2666 - Роберто Боланьо
Затем госпожа Готтлиб поправилась физически и сразу же переехала в маленькую квартирку, из которой открывался вид на парк, практически стертый с лица земли, но по весне зазеленевший — что ж, такова природа, она по большей части равнодушна к человеческим поступкам, или нет, как скептически говаривал господин Бубис, который прислушался к просьбе госпожи Готтлиб, однако не одобрял ее жилищной эмансипации. Вскоре она попросила его о помощи в поиске работы — госпожа Готтлиб не могла сидеть сложа руки. Тогда Бубис сделал ее своей секретаршей. Однако госпожа Готтлиб, хотя никогда об этом не говорила, тоже хлебнула горя во время кошмара и ада войны, и временами, без особой причины, вдруг заболевала — с той же скоростью, с какой потом восстанавливалась. А иногда сдавало ее душевное здоровье. Порой Бубису нужно было встретиться с британскими властями в определенном месте, а госпожа Готтлиб отправляла его в другой конец города. Или назначала встречи с лицемерными и нераскаявшимися нацистами, которые хотели предложить свои услуги мэрии Гамбурга. Или засыпала, словно снотворной мухой укушенная, прямо за столом в кабинете, положив голову на промокательную бумагу.

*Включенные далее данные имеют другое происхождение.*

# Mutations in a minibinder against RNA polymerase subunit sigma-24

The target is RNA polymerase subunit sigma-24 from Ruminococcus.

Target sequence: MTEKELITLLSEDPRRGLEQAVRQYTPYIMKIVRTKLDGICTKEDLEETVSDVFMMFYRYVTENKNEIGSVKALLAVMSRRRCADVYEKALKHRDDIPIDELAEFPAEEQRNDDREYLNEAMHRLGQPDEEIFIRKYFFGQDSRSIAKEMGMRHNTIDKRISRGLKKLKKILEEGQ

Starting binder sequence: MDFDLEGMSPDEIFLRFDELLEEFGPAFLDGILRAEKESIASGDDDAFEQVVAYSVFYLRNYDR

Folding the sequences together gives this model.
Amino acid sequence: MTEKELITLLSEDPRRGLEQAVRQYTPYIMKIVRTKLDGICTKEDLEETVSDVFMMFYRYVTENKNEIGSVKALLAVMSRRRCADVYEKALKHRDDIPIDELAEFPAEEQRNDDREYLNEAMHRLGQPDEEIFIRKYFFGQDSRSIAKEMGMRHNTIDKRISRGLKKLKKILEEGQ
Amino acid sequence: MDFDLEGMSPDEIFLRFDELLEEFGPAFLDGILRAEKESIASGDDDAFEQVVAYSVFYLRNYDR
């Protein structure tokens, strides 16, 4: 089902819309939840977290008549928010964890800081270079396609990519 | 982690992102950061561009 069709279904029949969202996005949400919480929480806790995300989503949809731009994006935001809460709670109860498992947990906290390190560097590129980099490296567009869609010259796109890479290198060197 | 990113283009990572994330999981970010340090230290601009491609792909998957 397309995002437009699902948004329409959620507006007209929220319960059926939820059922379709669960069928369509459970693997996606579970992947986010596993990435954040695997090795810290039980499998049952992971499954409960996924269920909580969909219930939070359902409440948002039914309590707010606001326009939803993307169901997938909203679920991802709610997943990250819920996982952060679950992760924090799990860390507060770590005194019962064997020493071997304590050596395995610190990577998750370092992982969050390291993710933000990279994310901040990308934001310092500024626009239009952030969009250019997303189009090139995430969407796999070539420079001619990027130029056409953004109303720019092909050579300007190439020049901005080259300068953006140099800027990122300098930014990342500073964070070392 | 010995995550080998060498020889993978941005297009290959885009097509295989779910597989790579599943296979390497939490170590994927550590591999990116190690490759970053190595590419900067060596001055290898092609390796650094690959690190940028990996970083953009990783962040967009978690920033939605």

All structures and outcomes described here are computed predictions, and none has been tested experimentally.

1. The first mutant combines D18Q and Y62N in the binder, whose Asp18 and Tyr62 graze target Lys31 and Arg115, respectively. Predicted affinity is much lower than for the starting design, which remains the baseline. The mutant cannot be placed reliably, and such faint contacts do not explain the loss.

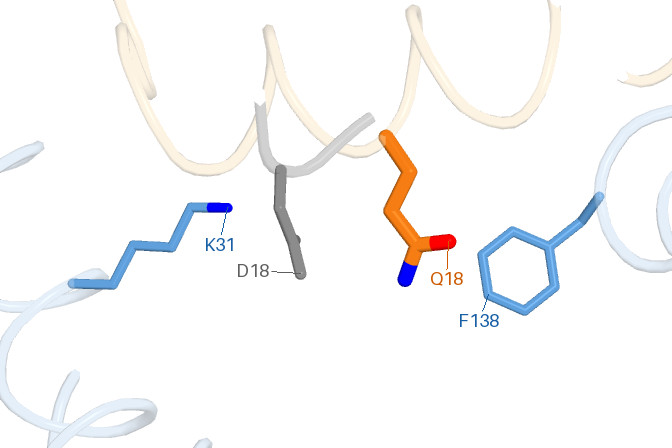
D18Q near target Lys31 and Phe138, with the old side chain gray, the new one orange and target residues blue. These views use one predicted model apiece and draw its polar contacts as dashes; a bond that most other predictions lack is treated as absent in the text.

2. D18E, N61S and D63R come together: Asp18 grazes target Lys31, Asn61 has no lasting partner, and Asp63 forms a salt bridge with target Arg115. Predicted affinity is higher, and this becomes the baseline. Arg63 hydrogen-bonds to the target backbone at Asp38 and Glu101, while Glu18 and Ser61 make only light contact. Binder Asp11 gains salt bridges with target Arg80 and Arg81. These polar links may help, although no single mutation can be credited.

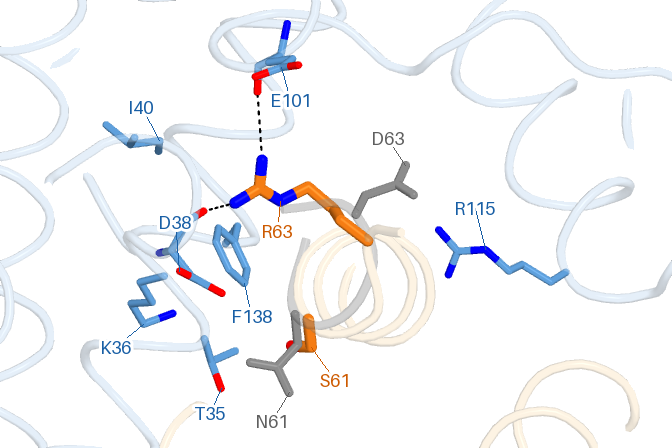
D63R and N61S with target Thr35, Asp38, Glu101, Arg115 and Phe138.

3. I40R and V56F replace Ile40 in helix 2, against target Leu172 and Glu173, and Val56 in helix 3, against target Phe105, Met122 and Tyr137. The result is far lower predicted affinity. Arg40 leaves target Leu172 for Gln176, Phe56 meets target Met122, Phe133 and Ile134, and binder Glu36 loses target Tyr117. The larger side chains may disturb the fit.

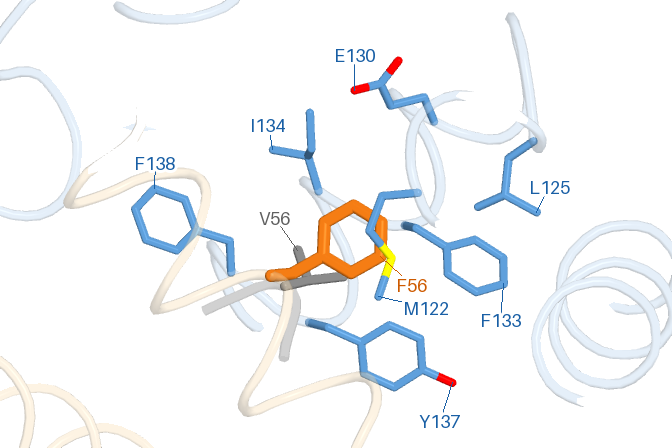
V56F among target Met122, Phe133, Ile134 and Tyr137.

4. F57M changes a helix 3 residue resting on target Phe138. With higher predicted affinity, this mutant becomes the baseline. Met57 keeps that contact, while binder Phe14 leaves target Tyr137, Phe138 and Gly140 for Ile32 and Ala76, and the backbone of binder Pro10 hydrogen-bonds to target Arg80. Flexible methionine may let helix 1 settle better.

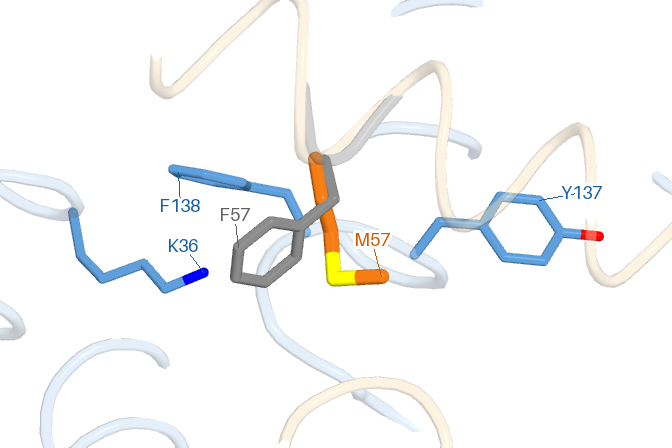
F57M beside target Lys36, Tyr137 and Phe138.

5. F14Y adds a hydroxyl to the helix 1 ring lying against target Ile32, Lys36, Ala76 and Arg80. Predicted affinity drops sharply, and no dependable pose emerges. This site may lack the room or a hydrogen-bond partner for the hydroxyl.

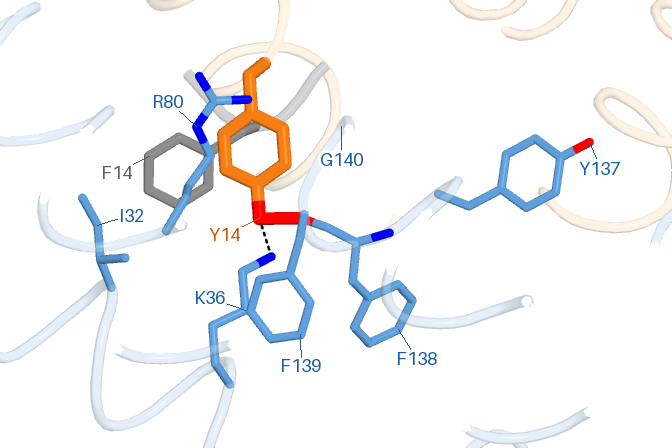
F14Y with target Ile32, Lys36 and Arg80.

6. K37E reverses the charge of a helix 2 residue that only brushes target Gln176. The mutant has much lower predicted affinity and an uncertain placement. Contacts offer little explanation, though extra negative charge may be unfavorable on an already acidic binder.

Вот поэтому-то господин Бубис забрал ее из мэрии и устроил на работу в гамбургский архив, где госпожа Готтлиб сражалась с книгами и досье — одним словом, бумагами, с чем ей, как предположил господин Бубис, было привычней работать. Так или иначе — и хотя в архиве более лояльно относились к индивидам с причудами, — госпожа Готтлиб так и осталась при своих экстравагантных манерах, впрочем остальную часть времени пребывая образцом здравого смысла. Также она приходила к господину Бубису в часы, оторванные от отдыха: мало ли, может, ее присутствие окажется чем-то полезным. И так продолжалось, пока господину Бубису не наскучила политика и муниципальные дела, и он решился сделать то, что, по правде говоря, подспудно толкнуло его вернуться в Германию: снова открыть издательство.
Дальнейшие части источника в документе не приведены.